= Beginning of Section =
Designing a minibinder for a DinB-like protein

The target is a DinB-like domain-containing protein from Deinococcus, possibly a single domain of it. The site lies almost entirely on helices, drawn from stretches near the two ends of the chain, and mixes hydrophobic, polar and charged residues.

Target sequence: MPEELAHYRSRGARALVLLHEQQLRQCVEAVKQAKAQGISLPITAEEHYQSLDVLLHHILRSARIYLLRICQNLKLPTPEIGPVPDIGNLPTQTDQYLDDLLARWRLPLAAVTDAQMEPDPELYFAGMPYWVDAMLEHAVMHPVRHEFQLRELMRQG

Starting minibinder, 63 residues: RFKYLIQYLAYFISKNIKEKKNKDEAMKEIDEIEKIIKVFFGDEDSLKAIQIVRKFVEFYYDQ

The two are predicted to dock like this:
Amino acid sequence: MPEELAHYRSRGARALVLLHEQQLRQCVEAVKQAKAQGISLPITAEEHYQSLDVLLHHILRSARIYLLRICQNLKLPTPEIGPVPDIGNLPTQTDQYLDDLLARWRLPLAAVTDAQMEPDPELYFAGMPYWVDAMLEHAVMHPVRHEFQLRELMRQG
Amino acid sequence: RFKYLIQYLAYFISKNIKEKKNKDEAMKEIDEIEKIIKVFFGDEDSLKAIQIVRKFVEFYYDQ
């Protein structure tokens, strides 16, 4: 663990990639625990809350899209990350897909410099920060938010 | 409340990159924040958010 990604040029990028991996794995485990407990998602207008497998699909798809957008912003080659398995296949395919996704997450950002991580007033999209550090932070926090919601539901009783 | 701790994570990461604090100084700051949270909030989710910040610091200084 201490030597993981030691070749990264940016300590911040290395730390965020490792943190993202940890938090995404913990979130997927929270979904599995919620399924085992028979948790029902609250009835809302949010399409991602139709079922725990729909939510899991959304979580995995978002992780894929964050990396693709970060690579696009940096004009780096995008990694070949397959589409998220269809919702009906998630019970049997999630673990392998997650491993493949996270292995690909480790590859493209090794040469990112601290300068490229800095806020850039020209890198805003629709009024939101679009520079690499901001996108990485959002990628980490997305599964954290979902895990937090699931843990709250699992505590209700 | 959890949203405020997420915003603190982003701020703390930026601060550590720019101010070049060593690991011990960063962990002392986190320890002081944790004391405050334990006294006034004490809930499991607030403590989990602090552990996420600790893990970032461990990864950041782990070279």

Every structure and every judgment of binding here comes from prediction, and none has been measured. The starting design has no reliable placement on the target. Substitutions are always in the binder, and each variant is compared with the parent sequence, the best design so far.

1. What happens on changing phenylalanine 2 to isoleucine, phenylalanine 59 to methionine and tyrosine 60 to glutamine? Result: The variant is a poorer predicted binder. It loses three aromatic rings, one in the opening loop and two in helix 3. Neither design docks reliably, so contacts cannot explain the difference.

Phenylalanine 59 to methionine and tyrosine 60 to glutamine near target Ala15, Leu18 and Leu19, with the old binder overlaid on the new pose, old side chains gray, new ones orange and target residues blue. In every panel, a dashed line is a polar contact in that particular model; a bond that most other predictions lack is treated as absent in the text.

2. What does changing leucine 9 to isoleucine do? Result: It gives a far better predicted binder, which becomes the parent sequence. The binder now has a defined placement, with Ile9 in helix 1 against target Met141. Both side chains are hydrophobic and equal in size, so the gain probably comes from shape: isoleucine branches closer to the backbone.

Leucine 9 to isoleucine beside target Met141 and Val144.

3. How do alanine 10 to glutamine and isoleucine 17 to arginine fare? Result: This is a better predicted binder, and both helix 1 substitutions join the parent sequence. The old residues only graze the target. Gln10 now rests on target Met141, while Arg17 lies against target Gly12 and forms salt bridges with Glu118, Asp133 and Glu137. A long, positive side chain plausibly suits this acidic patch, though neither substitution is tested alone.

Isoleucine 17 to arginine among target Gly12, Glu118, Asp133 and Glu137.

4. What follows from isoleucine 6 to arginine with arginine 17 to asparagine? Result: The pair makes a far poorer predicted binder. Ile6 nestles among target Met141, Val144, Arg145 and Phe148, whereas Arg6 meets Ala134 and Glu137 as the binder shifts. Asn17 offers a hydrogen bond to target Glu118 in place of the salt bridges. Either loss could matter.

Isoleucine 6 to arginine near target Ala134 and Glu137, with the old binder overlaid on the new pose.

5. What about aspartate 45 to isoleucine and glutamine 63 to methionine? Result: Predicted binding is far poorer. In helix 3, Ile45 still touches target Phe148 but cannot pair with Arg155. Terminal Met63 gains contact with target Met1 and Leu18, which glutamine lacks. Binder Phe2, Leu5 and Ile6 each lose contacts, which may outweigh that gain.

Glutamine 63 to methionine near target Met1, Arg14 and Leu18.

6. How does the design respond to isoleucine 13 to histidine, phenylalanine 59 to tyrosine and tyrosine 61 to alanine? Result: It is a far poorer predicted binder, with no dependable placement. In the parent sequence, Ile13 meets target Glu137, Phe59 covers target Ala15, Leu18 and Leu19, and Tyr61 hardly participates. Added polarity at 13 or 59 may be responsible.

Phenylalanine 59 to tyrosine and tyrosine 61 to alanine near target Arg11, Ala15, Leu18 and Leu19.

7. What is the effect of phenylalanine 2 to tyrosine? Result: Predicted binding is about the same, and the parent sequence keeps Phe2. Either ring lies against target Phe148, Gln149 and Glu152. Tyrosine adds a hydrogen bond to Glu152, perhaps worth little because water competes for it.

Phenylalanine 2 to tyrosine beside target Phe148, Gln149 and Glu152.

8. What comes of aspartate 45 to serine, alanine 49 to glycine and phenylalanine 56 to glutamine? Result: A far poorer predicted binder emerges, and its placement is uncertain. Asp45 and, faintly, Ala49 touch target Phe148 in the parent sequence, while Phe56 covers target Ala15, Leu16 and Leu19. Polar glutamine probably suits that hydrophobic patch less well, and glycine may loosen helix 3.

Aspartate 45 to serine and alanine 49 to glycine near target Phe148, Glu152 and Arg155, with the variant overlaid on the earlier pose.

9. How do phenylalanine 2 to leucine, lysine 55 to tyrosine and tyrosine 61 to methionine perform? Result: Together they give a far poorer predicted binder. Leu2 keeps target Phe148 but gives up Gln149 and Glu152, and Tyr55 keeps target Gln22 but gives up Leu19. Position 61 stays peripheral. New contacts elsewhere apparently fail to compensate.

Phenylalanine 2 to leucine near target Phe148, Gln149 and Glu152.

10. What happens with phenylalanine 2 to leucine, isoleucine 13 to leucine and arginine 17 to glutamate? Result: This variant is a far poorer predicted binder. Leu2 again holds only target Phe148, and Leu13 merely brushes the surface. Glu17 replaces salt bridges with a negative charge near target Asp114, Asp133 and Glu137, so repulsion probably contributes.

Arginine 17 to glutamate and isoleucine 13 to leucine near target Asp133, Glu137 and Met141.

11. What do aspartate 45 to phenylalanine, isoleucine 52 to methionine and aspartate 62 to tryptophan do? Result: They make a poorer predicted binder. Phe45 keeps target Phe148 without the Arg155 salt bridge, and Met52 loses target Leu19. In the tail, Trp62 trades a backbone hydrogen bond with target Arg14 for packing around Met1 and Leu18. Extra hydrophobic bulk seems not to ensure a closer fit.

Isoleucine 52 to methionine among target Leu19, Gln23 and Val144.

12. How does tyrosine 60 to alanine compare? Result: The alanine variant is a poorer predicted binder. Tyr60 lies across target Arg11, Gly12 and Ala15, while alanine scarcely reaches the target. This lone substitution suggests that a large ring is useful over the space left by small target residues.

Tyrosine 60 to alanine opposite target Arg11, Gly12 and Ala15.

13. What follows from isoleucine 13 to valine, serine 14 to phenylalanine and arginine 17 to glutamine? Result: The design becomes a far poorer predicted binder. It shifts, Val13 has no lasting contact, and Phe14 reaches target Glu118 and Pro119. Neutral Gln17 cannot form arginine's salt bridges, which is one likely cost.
= End of Section =
## REQUIRED WORK
Write out every line from the entries where "RFKYLIQYLAYFISKNIKEKKNKDEAMKEIDEIEKIIKVFFGDEDSLKAIQIVRKFVEFYYDQ" appears.

## YOUR SOLUTION
Starting minibinder, 63 residues: RFKYLIQYLAYFISKNIKEKKNKDEAMKEIDEIEKIIKVFFGDEDSLKAIQIVRKFVEFYYDQ
Amino acid sequence: RFKYLIQYLAYFISKNIKEKKNKDEAMKEIDEIEKIIKVFFGDEDSLKAIQIVRKFVEFYYDQ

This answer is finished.